*** Block opens ***

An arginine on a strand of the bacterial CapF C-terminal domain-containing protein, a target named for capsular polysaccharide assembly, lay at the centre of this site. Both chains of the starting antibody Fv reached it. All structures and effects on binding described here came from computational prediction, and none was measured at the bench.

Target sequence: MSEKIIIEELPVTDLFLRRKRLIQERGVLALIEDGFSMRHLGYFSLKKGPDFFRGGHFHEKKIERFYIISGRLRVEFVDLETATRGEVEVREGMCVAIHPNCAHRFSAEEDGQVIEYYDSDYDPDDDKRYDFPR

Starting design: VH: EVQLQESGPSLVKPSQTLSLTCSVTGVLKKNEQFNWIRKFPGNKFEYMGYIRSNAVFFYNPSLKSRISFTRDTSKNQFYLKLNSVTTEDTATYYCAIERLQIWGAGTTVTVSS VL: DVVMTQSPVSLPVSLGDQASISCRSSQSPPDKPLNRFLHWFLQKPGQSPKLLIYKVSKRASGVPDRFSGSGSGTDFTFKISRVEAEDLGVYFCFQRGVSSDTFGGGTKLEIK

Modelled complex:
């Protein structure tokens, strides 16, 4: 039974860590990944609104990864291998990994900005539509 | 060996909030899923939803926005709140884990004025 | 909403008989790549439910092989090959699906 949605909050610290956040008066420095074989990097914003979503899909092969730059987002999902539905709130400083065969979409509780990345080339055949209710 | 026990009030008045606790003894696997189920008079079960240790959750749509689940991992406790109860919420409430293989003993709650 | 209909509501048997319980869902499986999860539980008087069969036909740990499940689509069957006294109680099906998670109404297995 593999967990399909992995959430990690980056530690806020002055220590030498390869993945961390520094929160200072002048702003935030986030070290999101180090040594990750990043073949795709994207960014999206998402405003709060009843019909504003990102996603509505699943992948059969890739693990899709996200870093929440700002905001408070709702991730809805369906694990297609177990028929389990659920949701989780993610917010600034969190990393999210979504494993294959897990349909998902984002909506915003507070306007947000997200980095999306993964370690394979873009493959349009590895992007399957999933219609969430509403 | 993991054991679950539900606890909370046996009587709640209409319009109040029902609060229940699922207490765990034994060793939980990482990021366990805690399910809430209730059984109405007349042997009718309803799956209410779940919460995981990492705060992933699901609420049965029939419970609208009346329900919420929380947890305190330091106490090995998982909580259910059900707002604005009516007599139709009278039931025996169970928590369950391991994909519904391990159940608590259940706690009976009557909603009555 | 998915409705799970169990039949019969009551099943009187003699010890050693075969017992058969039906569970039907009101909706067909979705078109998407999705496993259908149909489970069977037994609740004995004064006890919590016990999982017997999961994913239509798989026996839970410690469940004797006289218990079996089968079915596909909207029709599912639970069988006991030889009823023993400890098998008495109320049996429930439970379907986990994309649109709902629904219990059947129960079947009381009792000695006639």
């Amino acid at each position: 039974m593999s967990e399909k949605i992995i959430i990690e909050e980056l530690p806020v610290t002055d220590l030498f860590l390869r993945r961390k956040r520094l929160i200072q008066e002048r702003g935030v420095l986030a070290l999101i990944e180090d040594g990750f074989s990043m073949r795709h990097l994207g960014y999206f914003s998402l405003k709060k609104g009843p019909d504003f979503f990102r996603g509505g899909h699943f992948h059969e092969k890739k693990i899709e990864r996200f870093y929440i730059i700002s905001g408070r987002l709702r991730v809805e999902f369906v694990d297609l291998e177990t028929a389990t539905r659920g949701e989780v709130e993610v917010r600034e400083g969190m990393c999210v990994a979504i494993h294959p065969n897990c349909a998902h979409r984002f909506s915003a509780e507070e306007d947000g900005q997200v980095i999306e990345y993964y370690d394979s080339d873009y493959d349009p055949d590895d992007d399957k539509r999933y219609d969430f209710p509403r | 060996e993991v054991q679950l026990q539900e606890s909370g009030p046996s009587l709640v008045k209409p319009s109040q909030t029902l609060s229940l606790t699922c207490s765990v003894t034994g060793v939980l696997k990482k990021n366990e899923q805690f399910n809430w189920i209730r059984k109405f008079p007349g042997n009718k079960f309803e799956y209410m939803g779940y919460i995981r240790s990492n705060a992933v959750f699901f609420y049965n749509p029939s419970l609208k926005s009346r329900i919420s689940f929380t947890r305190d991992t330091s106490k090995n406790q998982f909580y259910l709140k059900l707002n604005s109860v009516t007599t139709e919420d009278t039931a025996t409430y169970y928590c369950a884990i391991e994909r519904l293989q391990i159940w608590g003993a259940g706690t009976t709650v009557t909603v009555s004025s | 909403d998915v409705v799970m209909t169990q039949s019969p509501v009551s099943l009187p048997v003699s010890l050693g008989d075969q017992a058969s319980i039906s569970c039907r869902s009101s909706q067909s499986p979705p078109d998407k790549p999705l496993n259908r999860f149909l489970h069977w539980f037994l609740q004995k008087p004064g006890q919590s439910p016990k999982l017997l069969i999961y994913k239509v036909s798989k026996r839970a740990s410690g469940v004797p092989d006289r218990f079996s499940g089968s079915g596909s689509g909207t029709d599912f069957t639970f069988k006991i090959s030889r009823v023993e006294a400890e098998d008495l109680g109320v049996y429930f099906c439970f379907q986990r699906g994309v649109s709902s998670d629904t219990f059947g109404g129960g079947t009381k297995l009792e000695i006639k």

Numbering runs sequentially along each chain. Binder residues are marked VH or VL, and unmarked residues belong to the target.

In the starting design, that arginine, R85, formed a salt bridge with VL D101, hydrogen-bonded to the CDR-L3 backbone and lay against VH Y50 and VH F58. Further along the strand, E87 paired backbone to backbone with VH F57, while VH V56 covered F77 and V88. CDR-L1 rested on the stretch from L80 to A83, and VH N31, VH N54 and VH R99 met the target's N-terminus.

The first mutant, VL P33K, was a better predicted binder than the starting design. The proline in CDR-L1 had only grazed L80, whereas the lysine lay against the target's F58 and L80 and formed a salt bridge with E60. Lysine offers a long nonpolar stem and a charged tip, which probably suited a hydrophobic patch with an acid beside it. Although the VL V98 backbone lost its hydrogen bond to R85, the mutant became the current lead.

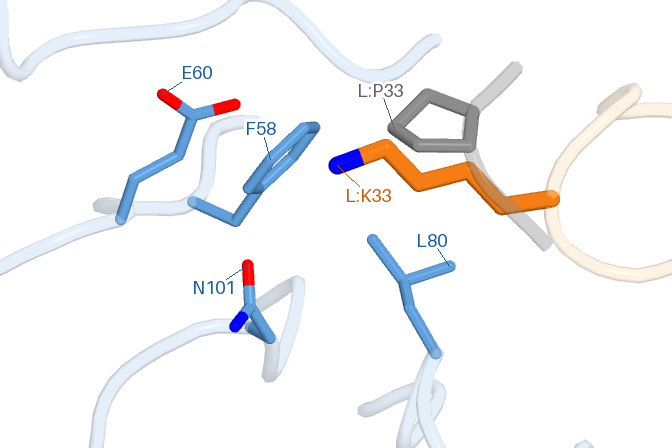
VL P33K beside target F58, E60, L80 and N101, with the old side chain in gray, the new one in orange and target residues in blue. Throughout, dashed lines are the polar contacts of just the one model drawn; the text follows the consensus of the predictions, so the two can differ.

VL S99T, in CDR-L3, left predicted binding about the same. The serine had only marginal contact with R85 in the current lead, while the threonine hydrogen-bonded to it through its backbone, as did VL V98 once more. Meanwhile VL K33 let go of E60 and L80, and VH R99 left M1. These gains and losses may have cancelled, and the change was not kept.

*** Block closes ***

Activity:
After reading through the material, report every line that holds "residues".

Result of this exercise:
Numbering runs sequentially along each chain. Binder residues are marked VH or VL, and unmarked residues belong to the target.
VL P33K beside target F58, E60, L80 and N101, with the old side chain in gray, the new one in orange and target residues in blue. Throughout, dashed lines are the polar contacts of just the one model drawn; the text follows the consensus of the predictions, so the two can differ.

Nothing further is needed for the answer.